乳酰基聚氨酯的合成、结构、性能及其在聚乳酸增韧中的应用

Polylactide (PLA) is a hard and brittle material, its tensile strength is approximately 60 MPa, while the elongation at break is only about 5%. The drawback of low toughness has restricted its application as membranes in the industry. Some polyurethane (PU) elastomers are not only flexible but also biodegradable, and thus can be used as an excellent candidate material for toughening PLA. However, most of PUs are incompatible with PLA, thus the effect of toughening PLA by PUs is not satisfactory. In order to improve the compatibility between PLA and PU, this project puts forward to implant lactate repeating units into the PU molecular chains, design and prepare biodegradable lactate-based polyurethanes (La-PU) as toughening agents for PLA. The compatibility of PLA and La-PU with different molecular structures, compositions and molecular weights will be studied in details. The influence of the intermolecular hydrogen bonds formed by the imino groups (-NH-) of La-PU molecules and the carbonyl groups of PLA on the properties of PLA/La-PU blends will be investigated. In this work, we will further explore the mechanism of La-PU toughening PLA and explore the influence of La-PU on PLA materials with regard to the thermal, mechanical, rheological and aging properties, as well as the phase morphological stability. Finally, the stable PLA/La-PU composites with high toughness, high strength, excellent aging resistance and good processability will be obtained. The elongation at break can be reached by 400%~500%, while the tensile strength is maintained at 40~50 MPa for the PLA/La-PU blends, which will be used in the high-end membrane products with high toughness and strength.

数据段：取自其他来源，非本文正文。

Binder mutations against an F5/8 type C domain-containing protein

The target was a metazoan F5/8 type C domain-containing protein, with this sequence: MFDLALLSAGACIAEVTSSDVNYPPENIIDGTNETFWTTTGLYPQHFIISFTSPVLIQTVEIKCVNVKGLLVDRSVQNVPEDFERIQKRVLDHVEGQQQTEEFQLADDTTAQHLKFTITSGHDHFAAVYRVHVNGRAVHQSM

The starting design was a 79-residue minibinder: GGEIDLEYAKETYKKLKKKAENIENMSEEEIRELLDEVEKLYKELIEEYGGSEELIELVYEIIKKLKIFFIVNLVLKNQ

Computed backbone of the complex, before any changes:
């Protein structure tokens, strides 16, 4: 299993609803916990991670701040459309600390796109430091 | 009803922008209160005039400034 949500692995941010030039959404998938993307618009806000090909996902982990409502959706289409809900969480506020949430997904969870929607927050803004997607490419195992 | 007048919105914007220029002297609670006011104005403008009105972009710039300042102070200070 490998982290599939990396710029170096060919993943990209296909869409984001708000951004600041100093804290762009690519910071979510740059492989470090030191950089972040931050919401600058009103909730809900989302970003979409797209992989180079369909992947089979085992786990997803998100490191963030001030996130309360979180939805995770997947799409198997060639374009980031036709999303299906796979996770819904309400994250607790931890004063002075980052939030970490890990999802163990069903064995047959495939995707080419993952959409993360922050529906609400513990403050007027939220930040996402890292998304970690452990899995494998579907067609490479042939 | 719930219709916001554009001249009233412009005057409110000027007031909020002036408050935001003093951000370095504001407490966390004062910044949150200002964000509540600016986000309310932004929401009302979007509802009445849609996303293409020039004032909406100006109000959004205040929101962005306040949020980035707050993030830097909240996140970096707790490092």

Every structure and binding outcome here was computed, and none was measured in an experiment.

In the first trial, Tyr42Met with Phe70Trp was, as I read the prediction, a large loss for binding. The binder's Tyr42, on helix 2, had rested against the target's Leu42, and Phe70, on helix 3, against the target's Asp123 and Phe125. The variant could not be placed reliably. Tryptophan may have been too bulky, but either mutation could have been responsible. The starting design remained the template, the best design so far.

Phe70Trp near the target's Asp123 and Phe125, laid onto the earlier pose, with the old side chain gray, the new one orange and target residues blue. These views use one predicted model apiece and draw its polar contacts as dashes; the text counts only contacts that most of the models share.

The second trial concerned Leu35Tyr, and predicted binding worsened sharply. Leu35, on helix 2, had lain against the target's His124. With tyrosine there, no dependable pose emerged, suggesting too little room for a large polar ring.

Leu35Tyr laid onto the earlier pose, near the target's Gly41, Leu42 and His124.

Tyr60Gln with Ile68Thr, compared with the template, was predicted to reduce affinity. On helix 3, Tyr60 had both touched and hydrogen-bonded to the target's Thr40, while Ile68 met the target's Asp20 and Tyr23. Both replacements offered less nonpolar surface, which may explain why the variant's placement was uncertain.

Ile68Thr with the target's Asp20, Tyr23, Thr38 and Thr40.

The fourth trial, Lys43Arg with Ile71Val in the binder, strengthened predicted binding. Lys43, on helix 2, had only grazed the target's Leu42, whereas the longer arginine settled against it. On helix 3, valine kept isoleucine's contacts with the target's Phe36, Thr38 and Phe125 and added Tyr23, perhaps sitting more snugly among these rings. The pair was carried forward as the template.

聚乳酸（PLA）本身是一种脆性材料，拉伸强度约为60MPa，断裂伸长率仅为5%。这种韧性不足限制了其在薄膜领域的应用。部分聚氨酯（PU）弹性体不仅有优良的柔韧性而且是可生物降解的，可作为一种PLA增韧的极佳候选材料。然而，大多数PU与PLA是不相容的，使PU增韧PLA效果欠佳。本项目拟在PU分子链中嵌入乳酰基来提高其与PLA的相容性，设计制备可生物降解的乳酰基聚氨酯（La-PU）作为PLA的增韧剂。研究不同分子结构、组成和分子量的La-PU与PLA的相容性，考查La-PU分子链中的亚氨基（-NH-）与PLA的羰基形成的分子间氢键对共混物性能的影响，探索La-PU增韧PLA的机理，和其对PLA材料的热、力学、流变和老化性能及相形貌稳定性的影响。最终获得断裂伸长率400%~500%、拉伸强度40~50MPa、抗老化性能优良、加工性能稳定的PLA复合材料，使其能应用于高韧性高强度的薄膜制品领域。

聚乳酸（PLA）本身是一种脆性材料，拉伸强度约为60 MPa，断裂伸长率仅为5%。这种韧性不足限制了其在薄膜领域的应用，因此通过增韧增塑提高PLA柔韧性成为研究的热点。以聚乙二醇、二异氰酸酯和丙交酯为原料合成了含有聚L-乳酸（PLLA）和聚D-乳酸（PDLA）链段的乳酰基聚氨酯PELU和PEDU。当PELU及PEDU含量为10~20 wt%时，和PLLA共混物的断裂伸长率为 250%~350%，拉伸强度为37~42 MPa。相近分子量的PELU与PEDU对PLLA的增韧效果是一致的，在相同共混比例下，PLLA/PEDU共混的强度略高于PLLA/PELU的，因为PEDU中的PDLA链段能和PLLA形成立构复合物。研究了PCL-b-PLLA共聚物对PLLA/聚己内酯（PCL）共混物的热性能、相容性和力学性能的影响。随着PCL-b-PLLA中PLLA链段含量的增加，PLLA与PCL的相容性提高，共混物的拉伸强度增加。当PCL-b-PLLA中PCL/PLLA组成为50/50时，PLLA/PCL/PCL-b-PLLA共混物韧性最佳。高分子量的PCL-b-PLLA对PLLA/PCL的增容效果显著，共混物力学强度也随之增加。分子量大于39 kg/moL的PCL-b-PLLA共聚物具有更好的增容效果。将PLLA分布于体型聚氨酯网格中的结构，制备了体型聚氨酯增塑的聚乳酸复合材料，具有高强度、高模量、高韧性、结构稳定的特性。开发了聚酯多元酸盐作为聚乳酸增塑成核双功能改性剂。可提高聚乳酸的结晶速率和结晶度，能明显降低聚乳酸的结晶温度，可把PLLA的结晶度从44.8%提高到70%，降低聚乳酸的玻璃化转变温度、熔点，改善加工性能。开发的材料有望应用于有高韧性高强度要求的可生物降解薄膜制品领域。